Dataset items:
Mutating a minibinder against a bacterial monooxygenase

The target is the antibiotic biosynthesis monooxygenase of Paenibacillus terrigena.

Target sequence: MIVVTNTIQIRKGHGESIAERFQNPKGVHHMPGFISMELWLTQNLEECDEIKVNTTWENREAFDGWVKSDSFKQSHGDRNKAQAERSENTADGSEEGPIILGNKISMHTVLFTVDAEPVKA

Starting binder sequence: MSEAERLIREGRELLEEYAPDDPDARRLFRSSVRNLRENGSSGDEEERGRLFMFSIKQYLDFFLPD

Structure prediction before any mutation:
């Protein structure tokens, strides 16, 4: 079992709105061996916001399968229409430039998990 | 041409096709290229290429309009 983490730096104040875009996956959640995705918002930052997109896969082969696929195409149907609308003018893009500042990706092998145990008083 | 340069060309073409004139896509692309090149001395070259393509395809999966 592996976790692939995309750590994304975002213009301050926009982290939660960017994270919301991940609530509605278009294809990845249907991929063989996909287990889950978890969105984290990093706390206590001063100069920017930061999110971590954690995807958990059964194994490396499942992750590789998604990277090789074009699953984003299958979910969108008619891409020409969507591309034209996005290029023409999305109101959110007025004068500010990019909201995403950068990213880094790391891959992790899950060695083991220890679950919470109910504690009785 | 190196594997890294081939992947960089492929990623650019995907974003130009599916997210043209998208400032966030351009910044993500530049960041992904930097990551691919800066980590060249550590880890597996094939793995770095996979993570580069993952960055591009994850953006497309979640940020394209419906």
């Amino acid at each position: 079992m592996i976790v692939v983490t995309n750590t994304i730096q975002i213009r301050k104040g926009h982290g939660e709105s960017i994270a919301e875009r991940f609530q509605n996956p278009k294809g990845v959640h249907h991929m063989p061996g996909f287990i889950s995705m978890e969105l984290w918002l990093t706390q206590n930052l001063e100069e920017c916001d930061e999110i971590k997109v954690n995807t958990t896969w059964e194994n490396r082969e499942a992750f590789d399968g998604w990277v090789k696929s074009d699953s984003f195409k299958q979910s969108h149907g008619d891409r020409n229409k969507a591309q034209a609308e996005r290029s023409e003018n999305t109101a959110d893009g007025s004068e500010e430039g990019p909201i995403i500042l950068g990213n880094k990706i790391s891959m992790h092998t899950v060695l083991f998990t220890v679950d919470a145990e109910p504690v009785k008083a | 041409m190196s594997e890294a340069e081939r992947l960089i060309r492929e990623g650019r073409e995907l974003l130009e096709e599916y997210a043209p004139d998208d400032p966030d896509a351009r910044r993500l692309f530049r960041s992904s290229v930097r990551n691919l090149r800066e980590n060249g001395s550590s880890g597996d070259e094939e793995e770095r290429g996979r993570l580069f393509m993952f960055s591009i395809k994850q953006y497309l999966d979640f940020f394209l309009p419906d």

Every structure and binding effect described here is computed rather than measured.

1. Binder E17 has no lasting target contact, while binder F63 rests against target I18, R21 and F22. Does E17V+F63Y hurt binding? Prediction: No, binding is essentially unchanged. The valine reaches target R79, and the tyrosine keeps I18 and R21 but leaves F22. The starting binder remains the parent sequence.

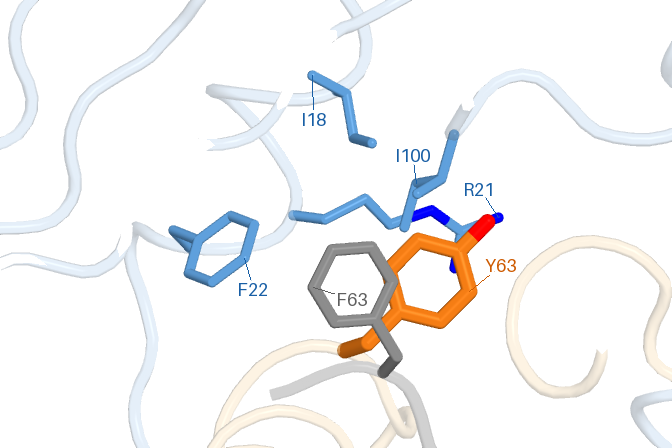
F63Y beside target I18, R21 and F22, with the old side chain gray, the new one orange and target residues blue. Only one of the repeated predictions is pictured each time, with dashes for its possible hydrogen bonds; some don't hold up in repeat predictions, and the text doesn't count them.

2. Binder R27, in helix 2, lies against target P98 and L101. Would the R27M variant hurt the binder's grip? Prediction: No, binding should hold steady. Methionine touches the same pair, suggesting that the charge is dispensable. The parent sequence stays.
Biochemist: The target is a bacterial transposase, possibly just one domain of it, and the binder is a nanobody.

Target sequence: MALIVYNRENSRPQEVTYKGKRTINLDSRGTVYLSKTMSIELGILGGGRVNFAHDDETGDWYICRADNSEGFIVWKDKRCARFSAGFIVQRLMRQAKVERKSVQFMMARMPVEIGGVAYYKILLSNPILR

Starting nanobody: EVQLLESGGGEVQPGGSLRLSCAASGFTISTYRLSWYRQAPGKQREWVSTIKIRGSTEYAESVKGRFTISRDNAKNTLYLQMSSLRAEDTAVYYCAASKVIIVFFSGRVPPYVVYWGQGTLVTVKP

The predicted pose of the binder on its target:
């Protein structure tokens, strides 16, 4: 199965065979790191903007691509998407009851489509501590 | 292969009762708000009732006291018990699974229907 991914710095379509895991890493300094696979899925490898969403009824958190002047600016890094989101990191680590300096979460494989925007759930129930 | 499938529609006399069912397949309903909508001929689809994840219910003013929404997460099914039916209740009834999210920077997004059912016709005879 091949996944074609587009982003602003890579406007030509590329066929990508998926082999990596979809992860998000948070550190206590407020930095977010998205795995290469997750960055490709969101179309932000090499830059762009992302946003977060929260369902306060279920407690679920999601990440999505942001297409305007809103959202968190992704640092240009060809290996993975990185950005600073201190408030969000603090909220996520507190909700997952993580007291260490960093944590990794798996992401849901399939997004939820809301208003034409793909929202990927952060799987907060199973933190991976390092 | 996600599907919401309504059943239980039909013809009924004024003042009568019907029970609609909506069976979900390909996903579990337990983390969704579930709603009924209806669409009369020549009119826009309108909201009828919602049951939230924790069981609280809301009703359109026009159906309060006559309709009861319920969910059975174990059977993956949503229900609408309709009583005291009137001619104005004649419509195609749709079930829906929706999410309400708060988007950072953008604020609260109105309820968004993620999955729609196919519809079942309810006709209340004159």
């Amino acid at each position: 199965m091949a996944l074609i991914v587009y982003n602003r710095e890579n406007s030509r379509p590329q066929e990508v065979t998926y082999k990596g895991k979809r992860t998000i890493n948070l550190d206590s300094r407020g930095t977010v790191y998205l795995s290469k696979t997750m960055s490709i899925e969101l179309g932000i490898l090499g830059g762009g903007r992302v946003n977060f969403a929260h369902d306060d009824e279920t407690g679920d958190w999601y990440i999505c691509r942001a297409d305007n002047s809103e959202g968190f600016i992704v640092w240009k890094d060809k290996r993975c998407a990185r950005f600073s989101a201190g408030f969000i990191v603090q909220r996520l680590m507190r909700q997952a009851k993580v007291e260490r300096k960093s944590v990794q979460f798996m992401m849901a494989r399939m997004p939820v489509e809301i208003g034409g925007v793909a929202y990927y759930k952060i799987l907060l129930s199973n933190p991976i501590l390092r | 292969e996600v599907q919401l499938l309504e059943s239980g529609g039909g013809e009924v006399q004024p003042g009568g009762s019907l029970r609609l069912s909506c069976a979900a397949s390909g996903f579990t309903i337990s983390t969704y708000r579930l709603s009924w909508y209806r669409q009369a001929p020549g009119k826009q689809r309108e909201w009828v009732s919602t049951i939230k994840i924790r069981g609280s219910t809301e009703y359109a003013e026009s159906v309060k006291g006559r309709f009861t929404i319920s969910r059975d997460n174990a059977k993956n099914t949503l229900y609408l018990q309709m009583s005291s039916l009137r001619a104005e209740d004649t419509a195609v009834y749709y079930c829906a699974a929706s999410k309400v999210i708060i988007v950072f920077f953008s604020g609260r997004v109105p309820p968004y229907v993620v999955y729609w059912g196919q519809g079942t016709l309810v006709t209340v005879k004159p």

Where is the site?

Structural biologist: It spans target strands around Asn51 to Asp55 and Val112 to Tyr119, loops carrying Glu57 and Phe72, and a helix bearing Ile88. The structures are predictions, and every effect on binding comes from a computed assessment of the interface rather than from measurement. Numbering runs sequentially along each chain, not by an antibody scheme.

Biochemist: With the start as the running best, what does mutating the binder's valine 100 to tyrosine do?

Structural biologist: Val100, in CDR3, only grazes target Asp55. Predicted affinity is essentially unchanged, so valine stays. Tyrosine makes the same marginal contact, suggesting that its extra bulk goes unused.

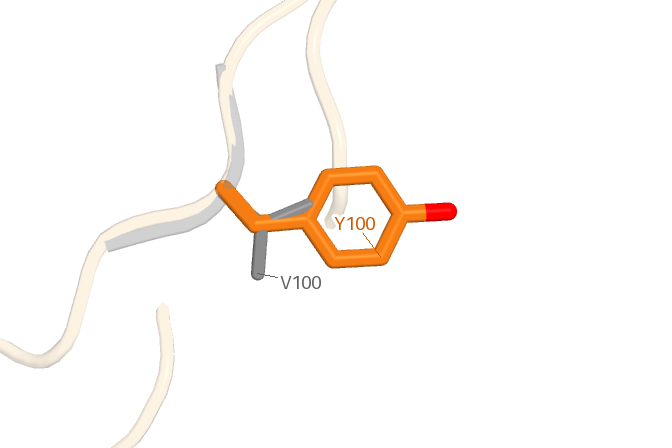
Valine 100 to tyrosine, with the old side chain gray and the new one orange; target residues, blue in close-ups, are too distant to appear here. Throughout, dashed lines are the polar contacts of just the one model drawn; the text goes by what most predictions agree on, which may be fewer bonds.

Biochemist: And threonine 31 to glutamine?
...
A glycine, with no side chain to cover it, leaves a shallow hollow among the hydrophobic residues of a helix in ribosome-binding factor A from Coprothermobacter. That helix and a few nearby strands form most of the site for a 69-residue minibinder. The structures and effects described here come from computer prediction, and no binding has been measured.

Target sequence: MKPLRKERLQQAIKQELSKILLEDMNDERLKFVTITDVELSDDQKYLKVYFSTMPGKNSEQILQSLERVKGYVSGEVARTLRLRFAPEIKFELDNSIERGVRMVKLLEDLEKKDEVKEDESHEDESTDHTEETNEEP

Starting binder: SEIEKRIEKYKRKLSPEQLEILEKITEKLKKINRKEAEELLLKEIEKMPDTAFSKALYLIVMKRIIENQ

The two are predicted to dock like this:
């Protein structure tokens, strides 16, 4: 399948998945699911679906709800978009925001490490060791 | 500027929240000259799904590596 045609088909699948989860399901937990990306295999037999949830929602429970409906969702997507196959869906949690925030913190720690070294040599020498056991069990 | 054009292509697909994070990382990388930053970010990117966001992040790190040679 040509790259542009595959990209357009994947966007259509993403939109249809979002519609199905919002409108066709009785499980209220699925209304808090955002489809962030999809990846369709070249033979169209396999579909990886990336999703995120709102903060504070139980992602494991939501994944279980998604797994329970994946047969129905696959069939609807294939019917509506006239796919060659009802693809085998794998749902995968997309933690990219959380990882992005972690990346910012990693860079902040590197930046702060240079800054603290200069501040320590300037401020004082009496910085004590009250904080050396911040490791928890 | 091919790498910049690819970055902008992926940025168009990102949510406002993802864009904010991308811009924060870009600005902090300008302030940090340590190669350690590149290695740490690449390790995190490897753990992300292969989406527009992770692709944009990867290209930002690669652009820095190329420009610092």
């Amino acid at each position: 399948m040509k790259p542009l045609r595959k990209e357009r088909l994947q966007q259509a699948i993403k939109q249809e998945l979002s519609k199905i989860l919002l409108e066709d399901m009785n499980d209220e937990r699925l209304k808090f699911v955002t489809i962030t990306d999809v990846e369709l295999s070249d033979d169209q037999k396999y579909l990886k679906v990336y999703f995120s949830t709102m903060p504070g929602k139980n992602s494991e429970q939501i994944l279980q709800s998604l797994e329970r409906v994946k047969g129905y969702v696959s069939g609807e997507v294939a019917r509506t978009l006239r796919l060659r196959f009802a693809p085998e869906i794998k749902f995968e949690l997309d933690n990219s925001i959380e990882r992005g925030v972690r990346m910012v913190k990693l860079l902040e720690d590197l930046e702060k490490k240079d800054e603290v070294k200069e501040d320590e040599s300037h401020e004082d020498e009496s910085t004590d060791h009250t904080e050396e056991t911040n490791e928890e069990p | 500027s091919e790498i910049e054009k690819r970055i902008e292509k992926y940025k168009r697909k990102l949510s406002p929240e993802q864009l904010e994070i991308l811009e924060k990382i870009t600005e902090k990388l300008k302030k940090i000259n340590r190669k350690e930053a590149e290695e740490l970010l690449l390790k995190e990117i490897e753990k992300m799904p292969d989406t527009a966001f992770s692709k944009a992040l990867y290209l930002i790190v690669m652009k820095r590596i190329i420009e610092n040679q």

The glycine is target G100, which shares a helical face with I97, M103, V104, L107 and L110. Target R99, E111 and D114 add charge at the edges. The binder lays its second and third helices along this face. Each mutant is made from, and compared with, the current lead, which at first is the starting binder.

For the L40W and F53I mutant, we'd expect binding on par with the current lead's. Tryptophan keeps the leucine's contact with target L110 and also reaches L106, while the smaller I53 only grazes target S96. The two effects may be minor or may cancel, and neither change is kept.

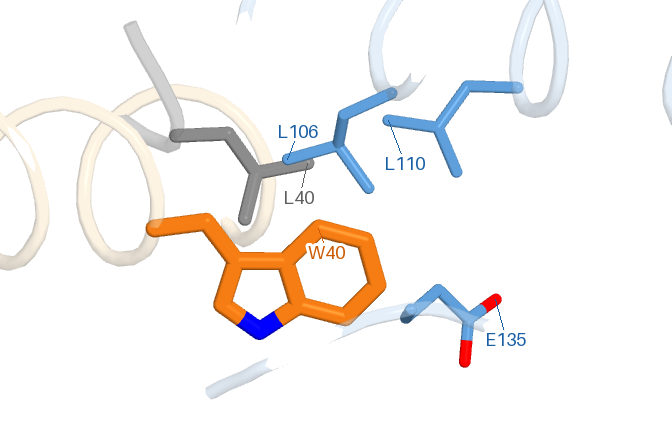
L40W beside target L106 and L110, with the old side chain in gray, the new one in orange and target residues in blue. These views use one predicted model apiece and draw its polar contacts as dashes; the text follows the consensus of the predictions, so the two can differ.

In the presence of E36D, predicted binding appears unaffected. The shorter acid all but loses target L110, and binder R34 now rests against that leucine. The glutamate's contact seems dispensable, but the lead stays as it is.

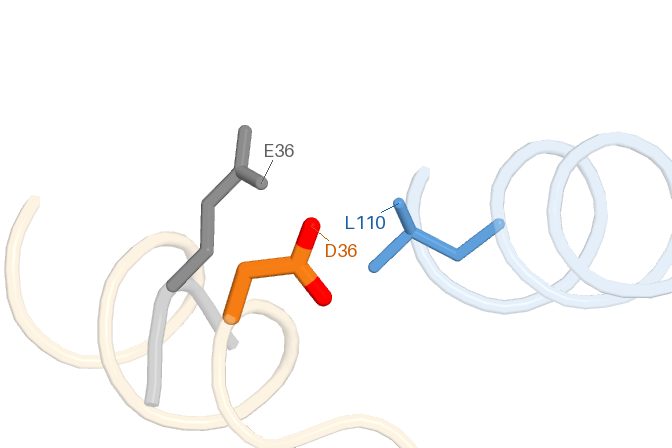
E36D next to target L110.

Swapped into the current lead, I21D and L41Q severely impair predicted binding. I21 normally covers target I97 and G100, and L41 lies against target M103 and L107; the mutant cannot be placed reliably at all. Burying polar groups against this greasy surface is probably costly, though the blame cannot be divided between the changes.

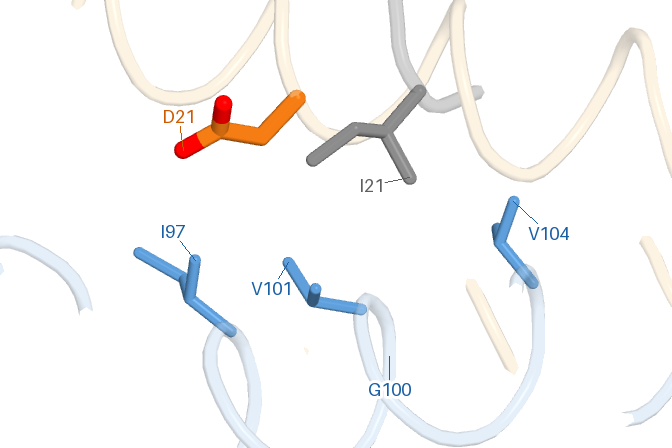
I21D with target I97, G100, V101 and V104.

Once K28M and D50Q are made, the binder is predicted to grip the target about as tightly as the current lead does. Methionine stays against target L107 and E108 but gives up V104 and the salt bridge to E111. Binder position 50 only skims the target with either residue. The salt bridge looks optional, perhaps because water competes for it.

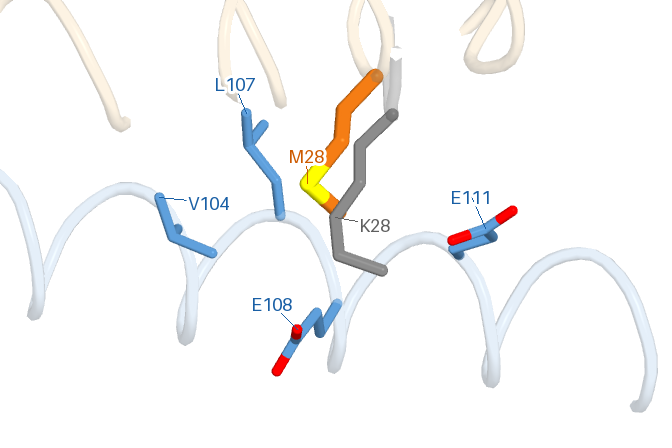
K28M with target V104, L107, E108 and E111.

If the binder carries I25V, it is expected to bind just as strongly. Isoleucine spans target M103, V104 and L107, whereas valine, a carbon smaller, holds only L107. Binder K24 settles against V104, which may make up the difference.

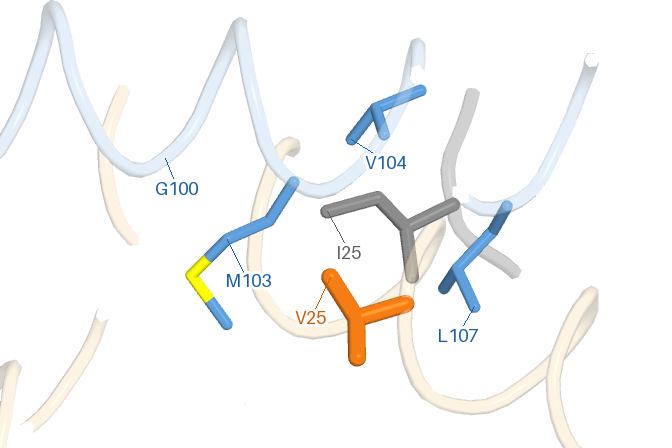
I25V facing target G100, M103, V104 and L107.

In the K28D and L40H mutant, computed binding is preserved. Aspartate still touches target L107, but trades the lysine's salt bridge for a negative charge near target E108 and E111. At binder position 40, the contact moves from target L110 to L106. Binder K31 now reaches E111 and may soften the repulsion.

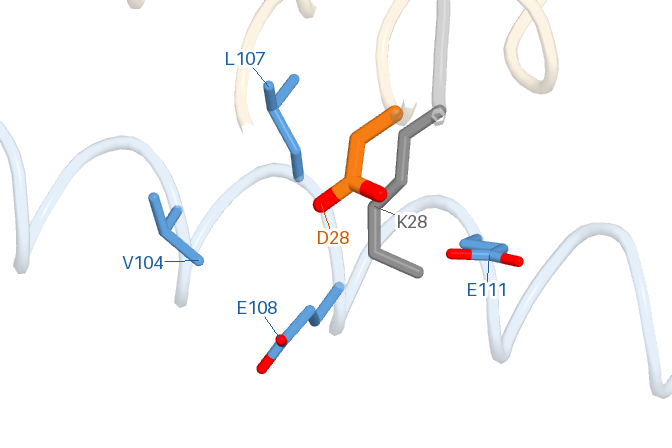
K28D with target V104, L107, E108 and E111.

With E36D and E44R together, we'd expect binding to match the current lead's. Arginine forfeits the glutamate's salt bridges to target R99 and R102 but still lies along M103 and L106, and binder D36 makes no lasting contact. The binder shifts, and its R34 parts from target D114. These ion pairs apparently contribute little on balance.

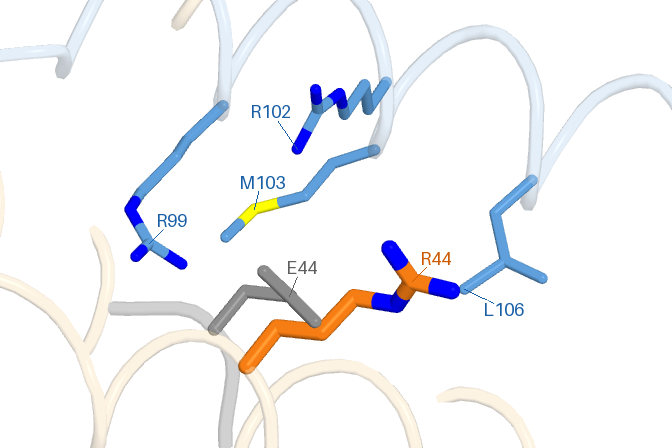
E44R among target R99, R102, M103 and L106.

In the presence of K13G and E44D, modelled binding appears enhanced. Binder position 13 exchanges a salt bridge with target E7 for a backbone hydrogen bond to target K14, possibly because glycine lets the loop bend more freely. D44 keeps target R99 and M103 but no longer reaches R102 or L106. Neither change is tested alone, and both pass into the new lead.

YOUR ASSIGNMENT: Nothing but the lines from the one with "Where is the site?" to the one with "Valine 100 to tyrosine, with" above, both included, should be transcribed, exactly and without pictures.

ANSWER TO THE PROBLEM:
Where is the site?

Structural biologist: It spans target strands around Asn51 to Asp55 and Val112 to Tyr119, loops carrying Glu57 and Phe72, and a helix bearing Ile88. The structures are predictions, and every effect on binding comes from a computed assessment of the interface rather than from measurement. Numbering runs sequentially along each chain, not by an antibody scheme.

Biochemist: With the start as the running best, what does mutating the binder's valine 100 to tyrosine do?

Structural biologist: Val100, in CDR3, only grazes target Asp55. Predicted affinity is essentially unchanged, so valine stays. Tyrosine makes the same marginal contact, suggesting that its extra bulk goes unused.

Valine 100 to tyrosine, with the old side chain gray and the new one orange; target residues, blue in close-ups, are too distant to appear here. Throughout, dashed lines are the polar contacts of just the one model drawn; the text goes by what most predictions agree on, which may be fewer bonds.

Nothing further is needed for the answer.